Many have learned from past experiences — through family upbringing, culture, or trauma — that showing emotions is unsafe or unwelcome. In these cases, self-protection becomes a reflex.”

Why Talking About Feelings Matters

While avoidance may protect us in the short term, persistent avoidance of not discussing or acknowledging emotions, especially combined with internal inhibition, can lead to negative consequences associated with emotional suppression. Long-term emotional suppression has been linked to increased psychological stress — often showing up as anxiety, depression, emotional numbness, or difficulty connecting with others.
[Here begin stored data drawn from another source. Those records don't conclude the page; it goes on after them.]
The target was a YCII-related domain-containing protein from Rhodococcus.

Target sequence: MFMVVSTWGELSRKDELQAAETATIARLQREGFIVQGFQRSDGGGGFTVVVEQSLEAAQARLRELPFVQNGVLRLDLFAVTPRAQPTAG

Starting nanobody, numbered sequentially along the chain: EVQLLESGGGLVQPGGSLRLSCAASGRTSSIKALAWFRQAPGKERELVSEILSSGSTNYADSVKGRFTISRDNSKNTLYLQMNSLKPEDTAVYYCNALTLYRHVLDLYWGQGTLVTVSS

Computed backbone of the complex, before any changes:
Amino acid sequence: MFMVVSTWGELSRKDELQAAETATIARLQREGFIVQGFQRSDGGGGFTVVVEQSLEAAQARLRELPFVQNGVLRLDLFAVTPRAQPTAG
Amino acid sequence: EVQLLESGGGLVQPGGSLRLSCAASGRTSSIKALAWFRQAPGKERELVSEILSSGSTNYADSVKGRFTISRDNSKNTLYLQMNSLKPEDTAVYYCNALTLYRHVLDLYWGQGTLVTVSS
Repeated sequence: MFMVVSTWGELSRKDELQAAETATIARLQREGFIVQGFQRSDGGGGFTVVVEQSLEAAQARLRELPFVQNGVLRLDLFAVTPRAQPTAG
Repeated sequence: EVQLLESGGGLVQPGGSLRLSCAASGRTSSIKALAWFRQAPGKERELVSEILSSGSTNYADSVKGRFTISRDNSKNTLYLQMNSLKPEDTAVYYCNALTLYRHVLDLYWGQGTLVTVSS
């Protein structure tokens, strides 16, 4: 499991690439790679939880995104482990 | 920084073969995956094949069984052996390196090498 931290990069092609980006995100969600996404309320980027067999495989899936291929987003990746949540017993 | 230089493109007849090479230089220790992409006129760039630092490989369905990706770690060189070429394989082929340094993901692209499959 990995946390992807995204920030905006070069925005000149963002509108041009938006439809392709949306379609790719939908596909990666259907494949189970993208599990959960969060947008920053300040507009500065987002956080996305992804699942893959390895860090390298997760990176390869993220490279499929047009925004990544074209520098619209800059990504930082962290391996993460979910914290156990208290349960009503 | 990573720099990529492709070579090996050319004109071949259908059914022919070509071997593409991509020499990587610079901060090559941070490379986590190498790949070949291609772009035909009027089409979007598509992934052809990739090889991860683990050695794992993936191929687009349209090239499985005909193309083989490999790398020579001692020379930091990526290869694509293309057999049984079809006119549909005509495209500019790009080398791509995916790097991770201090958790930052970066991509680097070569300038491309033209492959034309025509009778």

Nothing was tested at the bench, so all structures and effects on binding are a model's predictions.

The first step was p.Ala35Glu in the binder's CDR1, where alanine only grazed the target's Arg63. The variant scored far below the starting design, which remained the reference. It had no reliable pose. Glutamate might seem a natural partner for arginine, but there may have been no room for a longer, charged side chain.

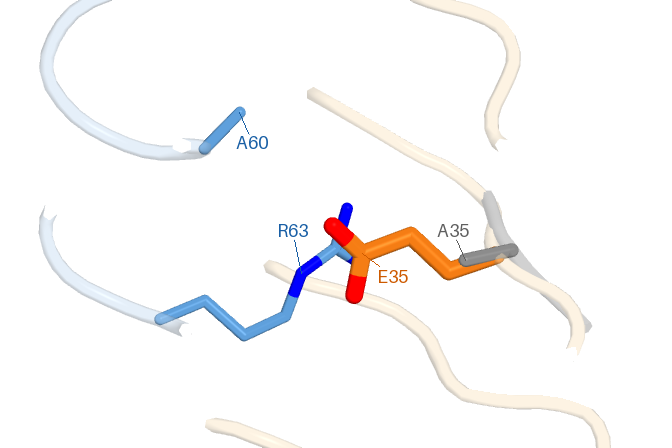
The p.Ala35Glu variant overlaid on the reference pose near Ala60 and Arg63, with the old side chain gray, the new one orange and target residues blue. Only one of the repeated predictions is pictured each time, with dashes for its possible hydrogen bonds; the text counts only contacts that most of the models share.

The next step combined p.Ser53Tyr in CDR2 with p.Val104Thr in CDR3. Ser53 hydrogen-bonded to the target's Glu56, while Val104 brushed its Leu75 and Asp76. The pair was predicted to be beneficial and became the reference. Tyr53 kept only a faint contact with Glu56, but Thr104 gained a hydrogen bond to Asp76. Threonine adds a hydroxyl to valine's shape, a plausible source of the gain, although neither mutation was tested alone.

When we speak our feelings — even clumsily — we begin to integrate them, rather than carry them as unspoken weight.

Expressing emotions also strengthens relationships: openness fosters intimacy and trust, while bottled-up feelings create distance. It even benefits physical health — chronic emotional suppression is associated with higher blood pressure and reduced immunity.

Neuroscience research has shows that putting emotions into words, simply naming an emotion reduces its intensity, soothes the nervous system and helps us process experiences

The Gentle work of Therapy: Find your path and Go at your own pace

In therapy, the work is often not to “force” feelings out, but to gently normalize, build trust, and create safety so you can approach them at your own pace.
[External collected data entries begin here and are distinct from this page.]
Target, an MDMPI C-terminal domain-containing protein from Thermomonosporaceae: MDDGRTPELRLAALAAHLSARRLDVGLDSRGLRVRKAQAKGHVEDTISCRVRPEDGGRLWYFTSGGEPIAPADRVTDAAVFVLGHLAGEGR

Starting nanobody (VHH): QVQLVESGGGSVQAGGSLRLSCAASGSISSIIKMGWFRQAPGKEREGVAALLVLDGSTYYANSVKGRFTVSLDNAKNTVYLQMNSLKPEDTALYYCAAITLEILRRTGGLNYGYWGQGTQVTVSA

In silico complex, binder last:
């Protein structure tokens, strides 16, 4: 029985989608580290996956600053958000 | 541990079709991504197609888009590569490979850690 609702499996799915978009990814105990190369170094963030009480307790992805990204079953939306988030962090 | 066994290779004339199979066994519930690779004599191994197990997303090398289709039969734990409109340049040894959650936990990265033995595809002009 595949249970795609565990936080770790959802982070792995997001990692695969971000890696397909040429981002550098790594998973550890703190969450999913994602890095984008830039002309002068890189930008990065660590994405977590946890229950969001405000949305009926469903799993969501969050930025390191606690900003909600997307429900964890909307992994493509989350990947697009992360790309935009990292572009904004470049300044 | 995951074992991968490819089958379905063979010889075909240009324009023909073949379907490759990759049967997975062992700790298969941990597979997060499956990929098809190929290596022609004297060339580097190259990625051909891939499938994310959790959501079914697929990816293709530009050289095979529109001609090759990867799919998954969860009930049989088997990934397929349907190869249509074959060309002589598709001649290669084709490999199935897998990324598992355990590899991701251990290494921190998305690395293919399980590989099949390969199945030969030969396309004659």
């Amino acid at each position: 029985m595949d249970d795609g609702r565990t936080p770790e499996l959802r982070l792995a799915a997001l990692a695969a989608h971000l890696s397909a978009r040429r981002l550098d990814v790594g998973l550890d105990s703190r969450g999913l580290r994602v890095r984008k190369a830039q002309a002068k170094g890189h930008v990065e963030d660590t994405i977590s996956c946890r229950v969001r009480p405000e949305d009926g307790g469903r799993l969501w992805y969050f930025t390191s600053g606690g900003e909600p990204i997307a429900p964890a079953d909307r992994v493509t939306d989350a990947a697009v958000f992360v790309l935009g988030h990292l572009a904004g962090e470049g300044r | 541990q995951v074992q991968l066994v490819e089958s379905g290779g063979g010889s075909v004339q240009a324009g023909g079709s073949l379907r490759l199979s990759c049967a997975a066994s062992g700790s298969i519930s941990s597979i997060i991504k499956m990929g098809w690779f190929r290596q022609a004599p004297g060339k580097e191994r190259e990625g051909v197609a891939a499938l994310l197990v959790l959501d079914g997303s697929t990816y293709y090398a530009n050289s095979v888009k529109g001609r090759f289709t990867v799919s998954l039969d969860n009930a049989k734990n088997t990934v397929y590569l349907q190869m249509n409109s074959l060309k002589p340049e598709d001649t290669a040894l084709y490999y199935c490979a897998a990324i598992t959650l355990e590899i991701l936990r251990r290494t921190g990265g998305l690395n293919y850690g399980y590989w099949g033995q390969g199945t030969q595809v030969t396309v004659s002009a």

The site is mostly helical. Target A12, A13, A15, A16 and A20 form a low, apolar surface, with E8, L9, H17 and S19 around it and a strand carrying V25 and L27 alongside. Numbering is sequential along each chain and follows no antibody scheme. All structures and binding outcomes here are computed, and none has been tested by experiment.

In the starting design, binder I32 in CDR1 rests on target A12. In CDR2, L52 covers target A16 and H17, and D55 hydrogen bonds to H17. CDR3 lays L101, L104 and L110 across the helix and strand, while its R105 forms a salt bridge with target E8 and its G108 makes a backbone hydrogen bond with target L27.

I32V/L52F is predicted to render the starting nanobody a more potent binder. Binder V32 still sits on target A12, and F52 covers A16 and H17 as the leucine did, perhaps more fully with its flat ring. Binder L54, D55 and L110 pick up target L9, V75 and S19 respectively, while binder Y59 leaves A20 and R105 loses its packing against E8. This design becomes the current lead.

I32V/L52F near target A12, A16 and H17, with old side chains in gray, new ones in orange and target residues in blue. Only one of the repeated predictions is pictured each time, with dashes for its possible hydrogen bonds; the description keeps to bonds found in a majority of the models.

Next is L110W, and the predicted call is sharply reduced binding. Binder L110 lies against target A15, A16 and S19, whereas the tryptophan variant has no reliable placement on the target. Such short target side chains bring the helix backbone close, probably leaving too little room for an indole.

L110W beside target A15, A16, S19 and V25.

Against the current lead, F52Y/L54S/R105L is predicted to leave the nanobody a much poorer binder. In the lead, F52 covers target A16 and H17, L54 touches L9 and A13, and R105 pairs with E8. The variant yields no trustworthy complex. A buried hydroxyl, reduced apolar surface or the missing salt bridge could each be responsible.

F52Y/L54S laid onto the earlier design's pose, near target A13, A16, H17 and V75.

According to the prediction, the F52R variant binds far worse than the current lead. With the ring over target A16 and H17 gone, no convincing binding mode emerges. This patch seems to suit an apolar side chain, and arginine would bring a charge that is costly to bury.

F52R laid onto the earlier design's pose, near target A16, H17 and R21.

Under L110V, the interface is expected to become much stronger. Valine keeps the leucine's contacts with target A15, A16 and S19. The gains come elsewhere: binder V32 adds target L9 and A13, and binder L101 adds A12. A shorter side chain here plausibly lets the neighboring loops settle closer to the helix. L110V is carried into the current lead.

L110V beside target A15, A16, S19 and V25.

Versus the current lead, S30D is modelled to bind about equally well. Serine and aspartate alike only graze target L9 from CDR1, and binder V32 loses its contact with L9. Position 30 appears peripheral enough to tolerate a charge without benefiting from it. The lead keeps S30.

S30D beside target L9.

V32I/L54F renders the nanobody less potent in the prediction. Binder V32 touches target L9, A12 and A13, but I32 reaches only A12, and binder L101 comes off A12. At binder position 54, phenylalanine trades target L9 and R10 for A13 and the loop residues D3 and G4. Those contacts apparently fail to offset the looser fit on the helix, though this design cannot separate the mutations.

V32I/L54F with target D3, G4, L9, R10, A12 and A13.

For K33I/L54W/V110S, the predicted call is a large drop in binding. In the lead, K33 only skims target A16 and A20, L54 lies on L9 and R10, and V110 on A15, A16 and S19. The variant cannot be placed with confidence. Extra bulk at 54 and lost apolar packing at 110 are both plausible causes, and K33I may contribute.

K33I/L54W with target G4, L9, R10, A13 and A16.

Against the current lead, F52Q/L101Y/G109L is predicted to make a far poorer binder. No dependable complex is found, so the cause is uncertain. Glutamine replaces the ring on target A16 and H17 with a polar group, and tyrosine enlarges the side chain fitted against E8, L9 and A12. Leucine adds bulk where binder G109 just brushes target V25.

The struggle to talk about feelings is actually part of the healing journey itself. Over time, clients learn that feelings can be spoken, felt, and survived—without catastrophe.

Words are not always the first or easiest way to express emotion.

For the client who said, “I just don’t have the words,” I suggested writing things down during and between sessions. He later shared with some surprise, “I couldn’t say it out loud, but I could write it down.” That became his pathway. Gradually, the writing helped him discover the language he needed.

Gentle Reminders

  • You’re in control of how much we talk about right now. It’s okay to slow down or take breaks.

  • Feeling overwhelmed is a common response. You’re not doing it wrong.

  • Reframe “struggling to talk about feelings” as part of your healing, not a failure.

  • Therapy is about building safety and trust — one step at a time.